___ Input material

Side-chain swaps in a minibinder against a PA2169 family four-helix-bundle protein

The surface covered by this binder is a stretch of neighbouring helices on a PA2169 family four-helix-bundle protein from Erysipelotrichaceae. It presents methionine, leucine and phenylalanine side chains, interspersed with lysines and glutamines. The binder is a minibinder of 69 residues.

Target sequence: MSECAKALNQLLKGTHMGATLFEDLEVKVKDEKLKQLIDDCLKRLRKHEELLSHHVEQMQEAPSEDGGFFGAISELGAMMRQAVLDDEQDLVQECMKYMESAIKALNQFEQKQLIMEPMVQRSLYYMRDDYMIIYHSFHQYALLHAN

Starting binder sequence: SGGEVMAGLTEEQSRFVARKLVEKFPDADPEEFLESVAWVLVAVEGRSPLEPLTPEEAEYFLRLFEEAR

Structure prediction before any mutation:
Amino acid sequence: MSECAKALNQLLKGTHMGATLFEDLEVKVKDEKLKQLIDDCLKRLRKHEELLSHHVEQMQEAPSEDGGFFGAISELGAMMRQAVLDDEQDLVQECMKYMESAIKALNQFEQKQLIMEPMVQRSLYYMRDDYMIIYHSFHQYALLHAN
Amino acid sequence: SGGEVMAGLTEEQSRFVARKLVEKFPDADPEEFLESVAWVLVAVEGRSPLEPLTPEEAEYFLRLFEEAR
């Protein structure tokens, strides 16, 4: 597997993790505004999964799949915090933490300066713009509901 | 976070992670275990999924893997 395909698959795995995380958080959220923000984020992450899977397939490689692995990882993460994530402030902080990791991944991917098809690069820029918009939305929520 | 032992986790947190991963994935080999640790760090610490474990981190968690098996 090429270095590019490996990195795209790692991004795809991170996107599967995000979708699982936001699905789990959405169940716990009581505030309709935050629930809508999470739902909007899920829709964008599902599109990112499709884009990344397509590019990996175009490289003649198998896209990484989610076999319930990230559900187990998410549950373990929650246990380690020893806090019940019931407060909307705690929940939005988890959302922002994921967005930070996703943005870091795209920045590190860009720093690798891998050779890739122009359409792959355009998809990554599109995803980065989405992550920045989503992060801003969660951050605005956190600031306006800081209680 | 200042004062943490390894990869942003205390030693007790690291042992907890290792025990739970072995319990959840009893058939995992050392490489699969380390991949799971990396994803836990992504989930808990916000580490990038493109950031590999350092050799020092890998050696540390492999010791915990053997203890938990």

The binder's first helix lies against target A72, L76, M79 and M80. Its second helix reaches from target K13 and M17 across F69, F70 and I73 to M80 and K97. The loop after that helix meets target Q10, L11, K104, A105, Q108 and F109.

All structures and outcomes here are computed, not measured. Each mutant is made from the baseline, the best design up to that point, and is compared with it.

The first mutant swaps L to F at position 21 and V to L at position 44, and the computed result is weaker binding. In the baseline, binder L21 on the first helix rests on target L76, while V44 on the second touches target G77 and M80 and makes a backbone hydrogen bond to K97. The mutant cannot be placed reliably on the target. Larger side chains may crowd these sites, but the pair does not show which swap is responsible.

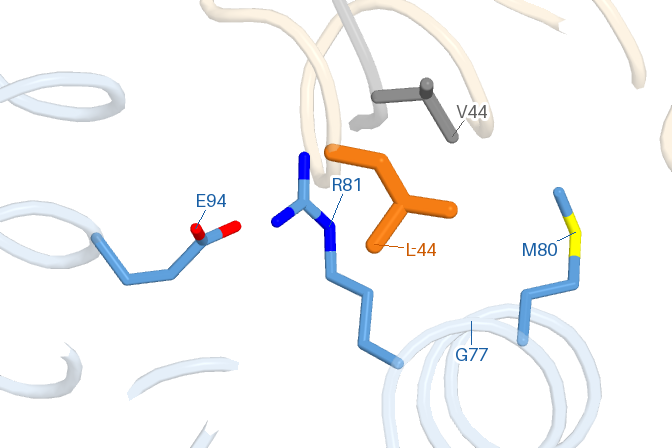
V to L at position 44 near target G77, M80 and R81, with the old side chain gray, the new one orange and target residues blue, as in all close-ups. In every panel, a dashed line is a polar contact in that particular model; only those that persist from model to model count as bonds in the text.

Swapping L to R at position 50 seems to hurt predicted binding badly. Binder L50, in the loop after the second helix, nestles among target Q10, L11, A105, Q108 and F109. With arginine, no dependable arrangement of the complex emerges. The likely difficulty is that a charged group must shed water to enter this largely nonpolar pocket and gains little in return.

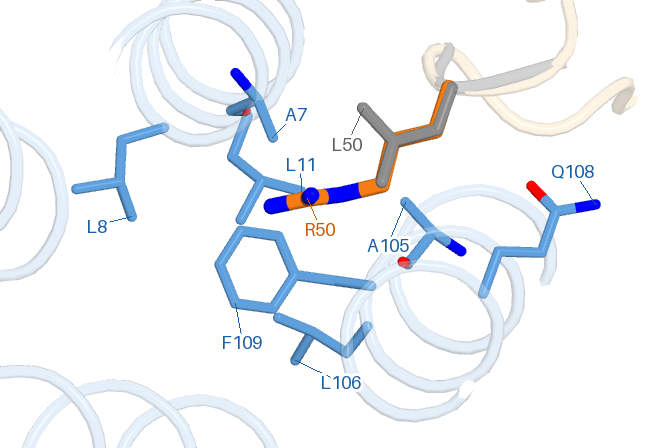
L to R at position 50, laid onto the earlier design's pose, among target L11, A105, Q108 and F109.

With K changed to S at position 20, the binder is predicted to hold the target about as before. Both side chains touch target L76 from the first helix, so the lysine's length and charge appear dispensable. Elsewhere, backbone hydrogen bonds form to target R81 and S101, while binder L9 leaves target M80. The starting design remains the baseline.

______

- **What the task asks**
Could you set down every record above word for word, leaving out the pictures?

- **Result**
Side-chain swaps in a minibinder against a PA2169 family four-helix-bundle protein

The surface covered by this binder is a stretch of neighbouring helices on a PA2169 family four-helix-bundle protein from Erysipelotrichaceae. It presents methionine, leucine and phenylalanine side chains, interspersed with lysines and glutamines. The binder is a minibinder of 69 residues.

Target sequence: MSECAKALNQLLKGTHMGATLFEDLEVKVKDEKLKQLIDDCLKRLRKHEELLSHHVEQMQEAPSEDGGFFGAISELGAMMRQAVLDDEQDLVQECMKYMESAIKALNQFEQKQLIMEPMVQRSLYYMRDDYMIIYHSFHQYALLHAN

Starting binder sequence: SGGEVMAGLTEEQSRFVARKLVEKFPDADPEEFLESVAWVLVAVEGRSPLEPLTPEEAEYFLRLFEEAR

Structure prediction before any mutation:
Amino acid sequence: MSECAKALNQLLKGTHMGATLFEDLEVKVKDEKLKQLIDDCLKRLRKHEELLSHHVEQMQEAPSEDGGFFGAISELGAMMRQAVLDDEQDLVQECMKYMESAIKALNQFEQKQLIMEPMVQRSLYYMRDDYMIIYHSFHQYALLHAN
Amino acid sequence: SGGEVMAGLTEEQSRFVARKLVEKFPDADPEEFLESVAWVLVAVEGRSPLEPLTPEEAEYFLRLFEEAR
């Protein structure tokens, strides 16, 4: 597997993790505004999964799949915090933490300066713009509901 | 976070992670275990999924893997 395909698959795995995380958080959220923000984020992450899977397939490689692995990882993460994530402030902080990791991944991917098809690069820029918009939305929520 | 032992986790947190991963994935080999640790760090610490474990981190968690098996 090429270095590019490996990195795209790692991004795809991170996107599967995000979708699982936001699905789990959405169940716990009581505030309709935050629930809508999470739902909007899920829709964008599902599109990112499709884009990344397509590019990996175009490289003649198998896209990484989610076999319930990230559900187990998410549950373990929650246990380690020893806090019940019931407060909307705690929940939005988890959302922002994921967005930070996703943005870091795209920045590190860009720093690798891998050779890739122009359409792959355009998809990554599109995803980065989405992550920045989503992060801003969660951050605005956190600031306006800081209680 | 200042004062943490390894990869942003205390030693007790690291042992907890290792025990739970072995319990959840009893058939995992050392490489699969380390991949799971990396994803836990992504989930808990916000580490990038493109950031590999350092050799020092890998050696540390492999010791915990053997203890938990």

The binder's first helix lies against target A72, L76, M79 and M80. Its second helix reaches from target K13 and M17 across F69, F70 and I73 to M80 and K97. The loop after that helix meets target Q10, L11, K104, A105, Q108 and F109.

All structures and outcomes here are computed, not measured. Each mutant is made from the baseline, the best design up to that point, and is compared with it.

The first mutant swaps L to F at position 21 and V to L at position 44, and the computed result is weaker binding. In the baseline, binder L21 on the first helix rests on target L76, while V44 on the second touches target G77 and M80 and makes a backbone hydrogen bond to K97. The mutant cannot be placed reliably on the target. Larger side chains may crowd these sites, but the pair does not show which swap is responsible.

V to L at position 44 near target G77, M80 and R81, with the old side chain gray, the new one orange and target residues blue, as in all close-ups. In every panel, a dashed line is a polar contact in that particular model; only those that persist from model to model count as bonds in the text.

Swapping L to R at position 50 seems to hurt predicted binding badly. Binder L50, in the loop after the second helix, nestles among target Q10, L11, A105, Q108 and F109. With arginine, no dependable arrangement of the complex emerges. The likely difficulty is that a charged group must shed water to enter this largely nonpolar pocket and gains little in return.

L to R at position 50, laid onto the earlier design's pose, among target L11, A105, Q108 and F109.

With K changed to S at position 20, the binder is predicted to hold the target about as before. Both side chains touch target L76 from the first helix, so the lysine's length and charge appear dispensable. Elsewhere, backbone hydrogen bonds form to target R81 and S101, while binder L9 leaves target M80. The starting design remains the baseline.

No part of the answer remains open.